The SLAC National Accelerator Laboratory is working on a new home for the team that manages the research center’s world-famous 2-mile linear accelerator. Construction is more than halfway complete on a new research support building (RSB), to be finished in April 2013, which will create space for collaboration between scientists, engineers and support staff.
The project is being funded under a 10-year U.S. Department of Energy (DOE) program that aims to improve the nation’s laboratory infrastructure. With the $97.4 million DOE gave the research center in 2009, SLAC has started its own modernization project, which currently includes the demolition of a trailer park and a complete renovation of administrative and warehouse buildings.
Just over a year ago, 13 portable classrooms and office buildings sat at the current site of the RSB. Established as a temporary installment in the 1960s, “PEP City” was an outdated, small and disconnected system that SLAC administrators say they are happy to see gone.
“It was a very old, aging facility,” said Karen Chan-Hui, electrical engineer and project manager at SLAC. “We had a need to replace the deficiencies with a new, safe and collaborative environment for the scientists as well as the support staff to work together.”
Chan-Hui said the idea behind the building fits in with SLAC’s “one lab” approach, which involves consolidating facilities in order to conduct research efficiently.

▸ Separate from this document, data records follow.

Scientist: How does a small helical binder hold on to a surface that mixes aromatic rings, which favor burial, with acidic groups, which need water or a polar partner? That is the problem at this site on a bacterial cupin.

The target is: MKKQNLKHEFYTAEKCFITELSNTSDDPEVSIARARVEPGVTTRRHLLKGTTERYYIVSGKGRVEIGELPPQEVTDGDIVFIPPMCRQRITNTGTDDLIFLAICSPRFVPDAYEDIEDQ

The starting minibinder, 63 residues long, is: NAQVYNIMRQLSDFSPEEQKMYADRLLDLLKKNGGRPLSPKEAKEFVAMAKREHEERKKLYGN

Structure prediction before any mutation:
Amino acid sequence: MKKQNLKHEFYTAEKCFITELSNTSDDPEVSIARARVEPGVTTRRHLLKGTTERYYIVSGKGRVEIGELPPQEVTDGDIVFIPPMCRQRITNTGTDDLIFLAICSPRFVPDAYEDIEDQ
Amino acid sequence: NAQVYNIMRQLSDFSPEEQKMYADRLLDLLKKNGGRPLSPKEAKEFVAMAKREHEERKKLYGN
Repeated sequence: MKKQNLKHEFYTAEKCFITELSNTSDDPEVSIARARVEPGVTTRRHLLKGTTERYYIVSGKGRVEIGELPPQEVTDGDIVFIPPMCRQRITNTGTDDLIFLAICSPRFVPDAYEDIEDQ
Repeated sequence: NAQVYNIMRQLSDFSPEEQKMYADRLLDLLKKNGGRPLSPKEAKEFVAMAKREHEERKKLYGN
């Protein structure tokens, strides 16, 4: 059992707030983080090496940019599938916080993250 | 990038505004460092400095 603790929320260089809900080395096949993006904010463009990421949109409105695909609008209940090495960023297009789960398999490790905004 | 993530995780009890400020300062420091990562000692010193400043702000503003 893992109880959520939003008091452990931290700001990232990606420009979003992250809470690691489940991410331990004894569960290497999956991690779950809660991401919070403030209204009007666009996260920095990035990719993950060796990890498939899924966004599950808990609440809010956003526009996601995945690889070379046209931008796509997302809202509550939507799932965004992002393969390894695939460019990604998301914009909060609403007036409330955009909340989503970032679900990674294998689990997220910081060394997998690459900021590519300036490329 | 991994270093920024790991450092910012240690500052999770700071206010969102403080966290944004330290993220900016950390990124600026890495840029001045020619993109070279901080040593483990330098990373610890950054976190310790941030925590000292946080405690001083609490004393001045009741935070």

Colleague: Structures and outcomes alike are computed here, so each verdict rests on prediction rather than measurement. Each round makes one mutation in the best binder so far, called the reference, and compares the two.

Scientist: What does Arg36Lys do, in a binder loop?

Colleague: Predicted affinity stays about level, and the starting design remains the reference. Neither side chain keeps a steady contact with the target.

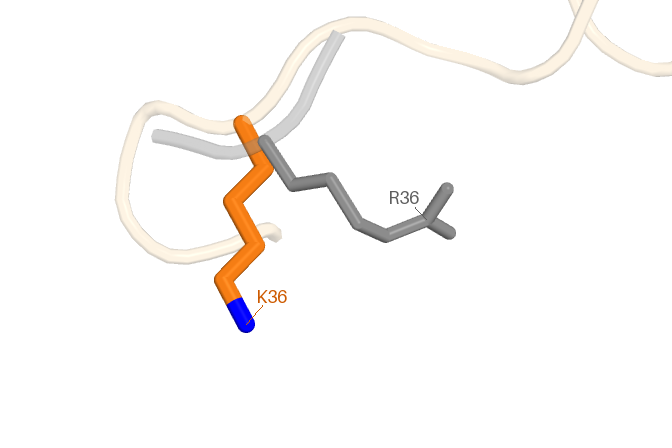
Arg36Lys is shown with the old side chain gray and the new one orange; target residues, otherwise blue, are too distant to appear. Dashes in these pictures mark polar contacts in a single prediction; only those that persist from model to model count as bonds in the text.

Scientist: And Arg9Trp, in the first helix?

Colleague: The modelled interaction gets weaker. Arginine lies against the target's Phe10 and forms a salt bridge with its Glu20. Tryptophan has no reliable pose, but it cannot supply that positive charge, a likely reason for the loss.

“The mission of the project was to co-locate the accelerator scientists and engineers… to combine and bring everybody together so you didn’t have people working together on a daily basis who were located in five different buildings,” said Steve Jack, SLAC’s construction manager.
Along with the DOE funding came the requirement that all new buildings be built with a 30-percent energy savings from the previous building standard.
“For a building the same size as one built in 2007, this building has to be built to have less energy use by 30 percent,” Jack said. “And this particular building has actually achieved 40 percent savings.”
Along with cutting down on pollution, construction for the RSB has been mindful of sound pollution and other construction inconveniences, Jack said. The SLAC team has scheduled construction for the weekends, and has made sure not to keep necessary utilities available.
“There’s been typical construction impact,” Jack said. “The traffic around the site, at times, has been impacted due to deliveries of material and utility connections under the road. We haven’t had any big problems with the tenants around the building and have definitely not impacted the science or the labs.”
SLAC holds a monthly informational event called “coffee crunch” to inform the community about current events going in the research center.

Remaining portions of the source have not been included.